J Neuroimmunol. 1993 Jul;46(1-2):11-7. doi: 10.1016/0165-5728(93)90228-q.
Lymphocytic choriomeningitis virus (LCMV) induces a chronic, wasting syndrome when injected intracerebrally into H-2b mice homozygous for a beta 2-microglobulin (beta 2-m (-/-)) gene disruption. These mice have very few CD8+ T cells and express little class I MHC glycoprotein, though minimal levels of the H-2Db molecule have been detected on in vitro cultured beta 2-m (-/-) cells. The underlying immunopathological process in these beta 2-m (-/-) mice is mediated by virus immune CD4+ effectors. However, adoptively transferred CD8+ T cells from normal, LCMV-infected H-2Db compatible donors induce significant (but low level) meningitis in beta 2-m (-/-) recipients. Such mice develop neither the neurological disease characteristic of LCM nor the persistent, though generally non-fatal, debility that occurs when only the CD4+ T cell subset is involved.
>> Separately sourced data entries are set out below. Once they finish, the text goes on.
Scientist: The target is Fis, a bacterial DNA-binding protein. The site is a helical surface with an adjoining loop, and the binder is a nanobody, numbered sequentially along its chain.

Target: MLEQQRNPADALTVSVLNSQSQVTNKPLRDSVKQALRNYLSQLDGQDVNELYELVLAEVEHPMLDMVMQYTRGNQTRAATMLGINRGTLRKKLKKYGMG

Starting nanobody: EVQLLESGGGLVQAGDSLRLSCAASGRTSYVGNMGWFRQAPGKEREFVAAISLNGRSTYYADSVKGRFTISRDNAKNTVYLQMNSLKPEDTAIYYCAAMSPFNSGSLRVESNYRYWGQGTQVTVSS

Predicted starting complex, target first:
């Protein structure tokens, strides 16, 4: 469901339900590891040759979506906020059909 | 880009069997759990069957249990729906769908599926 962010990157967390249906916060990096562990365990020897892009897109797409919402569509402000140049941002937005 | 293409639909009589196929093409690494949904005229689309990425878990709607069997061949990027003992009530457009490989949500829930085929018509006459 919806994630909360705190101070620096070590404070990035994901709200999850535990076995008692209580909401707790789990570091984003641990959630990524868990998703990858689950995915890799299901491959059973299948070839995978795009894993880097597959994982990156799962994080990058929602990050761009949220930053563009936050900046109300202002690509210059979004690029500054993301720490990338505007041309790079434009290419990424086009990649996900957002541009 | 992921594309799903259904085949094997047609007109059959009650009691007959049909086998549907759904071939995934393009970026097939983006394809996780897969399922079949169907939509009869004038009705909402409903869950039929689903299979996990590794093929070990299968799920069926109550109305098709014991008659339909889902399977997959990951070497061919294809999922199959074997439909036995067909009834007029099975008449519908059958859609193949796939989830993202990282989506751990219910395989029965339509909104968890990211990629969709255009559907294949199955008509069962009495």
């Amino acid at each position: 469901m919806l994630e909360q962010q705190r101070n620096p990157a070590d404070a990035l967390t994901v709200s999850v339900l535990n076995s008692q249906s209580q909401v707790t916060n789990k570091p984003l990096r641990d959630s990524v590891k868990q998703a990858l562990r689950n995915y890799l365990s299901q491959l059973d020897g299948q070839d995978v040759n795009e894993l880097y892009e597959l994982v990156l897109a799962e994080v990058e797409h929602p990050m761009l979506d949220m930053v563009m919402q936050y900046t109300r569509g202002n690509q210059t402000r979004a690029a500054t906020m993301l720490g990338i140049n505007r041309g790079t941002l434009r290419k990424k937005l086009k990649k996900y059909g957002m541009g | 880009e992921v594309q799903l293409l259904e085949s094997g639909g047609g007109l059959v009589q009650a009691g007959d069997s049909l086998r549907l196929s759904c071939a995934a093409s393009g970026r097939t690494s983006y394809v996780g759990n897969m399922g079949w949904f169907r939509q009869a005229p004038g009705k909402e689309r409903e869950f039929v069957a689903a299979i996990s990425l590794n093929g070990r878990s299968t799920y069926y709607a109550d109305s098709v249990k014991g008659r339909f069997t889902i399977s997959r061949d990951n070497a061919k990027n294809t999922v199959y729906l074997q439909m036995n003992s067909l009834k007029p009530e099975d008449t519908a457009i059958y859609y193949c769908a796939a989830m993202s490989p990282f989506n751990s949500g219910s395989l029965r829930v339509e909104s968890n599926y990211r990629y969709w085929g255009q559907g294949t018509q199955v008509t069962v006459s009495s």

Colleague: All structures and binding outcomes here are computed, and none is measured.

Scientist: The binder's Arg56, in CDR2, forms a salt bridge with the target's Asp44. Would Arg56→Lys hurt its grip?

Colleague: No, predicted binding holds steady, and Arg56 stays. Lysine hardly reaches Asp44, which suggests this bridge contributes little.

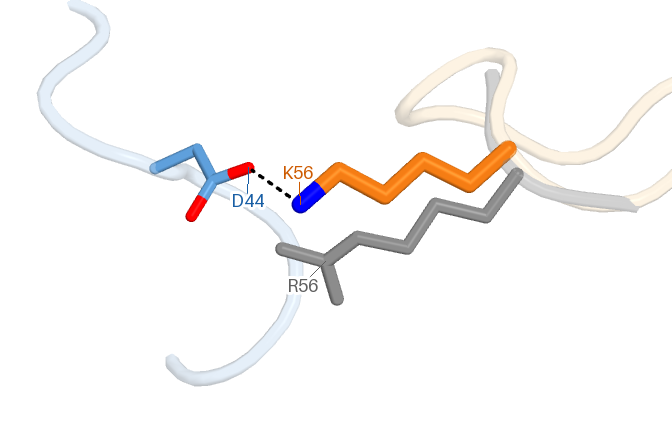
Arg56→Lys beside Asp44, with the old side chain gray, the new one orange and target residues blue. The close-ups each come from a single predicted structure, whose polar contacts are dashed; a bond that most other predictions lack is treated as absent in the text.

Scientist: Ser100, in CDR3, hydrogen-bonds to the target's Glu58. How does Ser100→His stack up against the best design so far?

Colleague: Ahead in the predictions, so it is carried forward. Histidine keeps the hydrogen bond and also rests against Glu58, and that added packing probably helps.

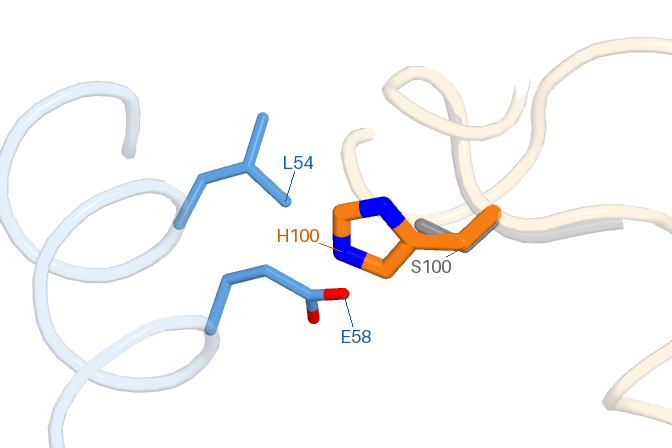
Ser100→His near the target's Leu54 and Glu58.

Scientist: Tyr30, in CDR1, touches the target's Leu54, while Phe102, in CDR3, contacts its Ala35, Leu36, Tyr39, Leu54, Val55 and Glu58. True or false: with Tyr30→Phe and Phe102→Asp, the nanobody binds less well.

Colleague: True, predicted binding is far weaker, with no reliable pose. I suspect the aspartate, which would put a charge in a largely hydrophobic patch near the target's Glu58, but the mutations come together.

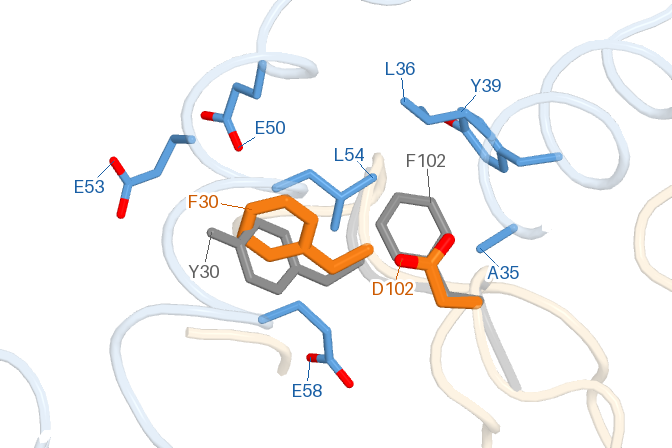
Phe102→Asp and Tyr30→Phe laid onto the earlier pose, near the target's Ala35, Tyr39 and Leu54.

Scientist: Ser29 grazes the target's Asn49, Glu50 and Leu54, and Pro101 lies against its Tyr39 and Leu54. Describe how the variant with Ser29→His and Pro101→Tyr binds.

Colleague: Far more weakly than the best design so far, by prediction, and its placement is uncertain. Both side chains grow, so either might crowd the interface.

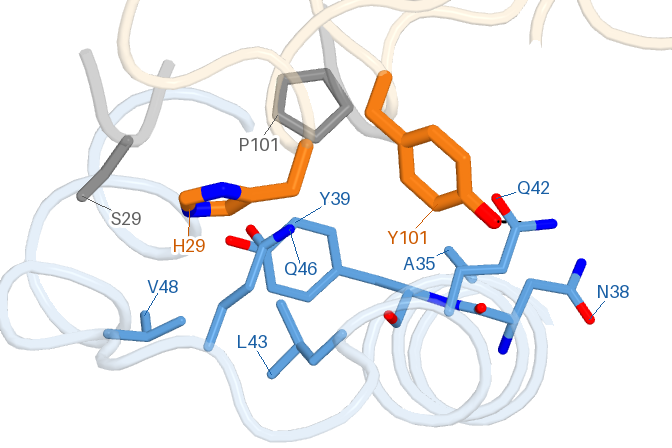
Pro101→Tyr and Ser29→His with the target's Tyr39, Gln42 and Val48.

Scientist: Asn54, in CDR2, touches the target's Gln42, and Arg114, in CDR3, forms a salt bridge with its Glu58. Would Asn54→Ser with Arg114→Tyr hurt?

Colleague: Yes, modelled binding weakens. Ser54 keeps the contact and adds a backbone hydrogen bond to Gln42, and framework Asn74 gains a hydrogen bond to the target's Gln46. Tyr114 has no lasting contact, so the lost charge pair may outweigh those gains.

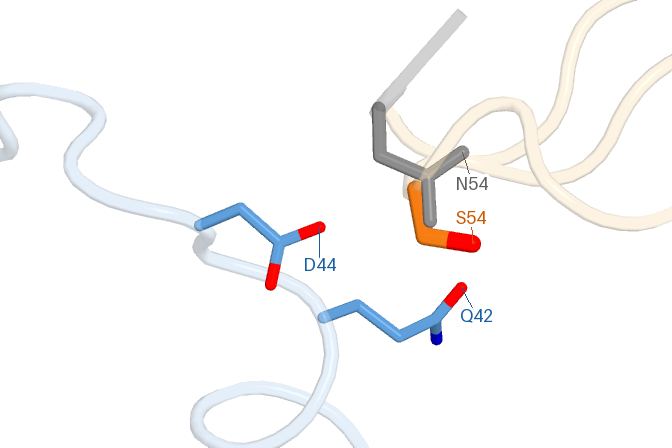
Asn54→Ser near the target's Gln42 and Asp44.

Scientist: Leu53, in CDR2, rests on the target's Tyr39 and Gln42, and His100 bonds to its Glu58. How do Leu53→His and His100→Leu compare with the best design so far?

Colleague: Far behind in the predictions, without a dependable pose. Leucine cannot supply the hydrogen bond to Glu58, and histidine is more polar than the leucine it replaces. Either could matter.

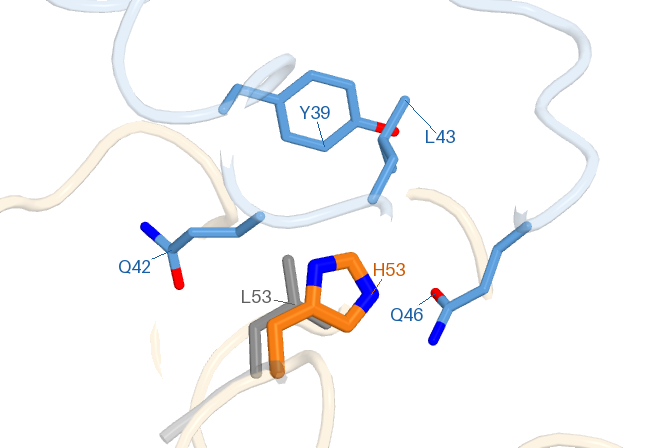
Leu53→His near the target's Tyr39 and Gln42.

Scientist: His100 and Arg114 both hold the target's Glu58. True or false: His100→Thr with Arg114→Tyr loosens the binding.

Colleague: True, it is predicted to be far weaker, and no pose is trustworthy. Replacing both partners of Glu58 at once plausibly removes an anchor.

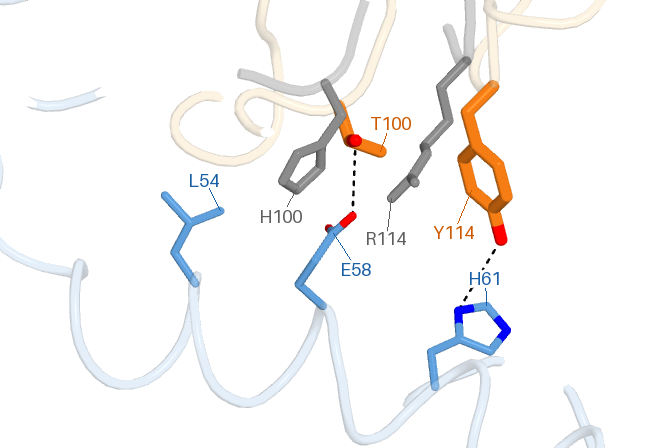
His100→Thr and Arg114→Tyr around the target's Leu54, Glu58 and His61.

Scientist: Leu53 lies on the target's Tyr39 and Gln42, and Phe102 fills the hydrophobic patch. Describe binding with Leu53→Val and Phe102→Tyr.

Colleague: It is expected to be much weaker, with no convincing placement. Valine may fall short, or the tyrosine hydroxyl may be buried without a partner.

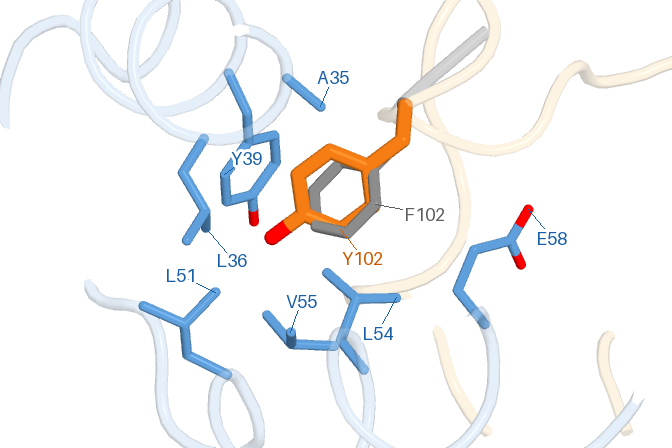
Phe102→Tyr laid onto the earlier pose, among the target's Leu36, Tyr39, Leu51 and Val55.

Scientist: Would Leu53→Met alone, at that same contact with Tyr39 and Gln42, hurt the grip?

将淋巴细胞性脉络丛脑膜炎病毒(LCMV)脑内注射到β2-微球蛋白(β2-m(-/-))基因敲除的纯合H-2b小鼠中时,会引发一种慢性消耗综合征。这些小鼠的CD8+ T细胞极少,I类MHC糖蛋白表达也很少,不过在体外培养的β2-m(-/-)细胞上已检测到极低水平的H-2Db分子。这些β2-m(-/-)小鼠潜在的免疫病理过程由病毒免疫CD4+效应细胞介导。然而,从正常的、感染LCMV的H-2Db相容供体过继转移的CD8+ T细胞,会在β2-m(-/-)受体小鼠中引发显著(但水平较低)的脑膜炎。此类小鼠既不会发展出LCM特有的神经疾病,也不会出现仅涉及CD4+ T细胞亚群时发生的持续性(虽通常不致命)虚弱症状。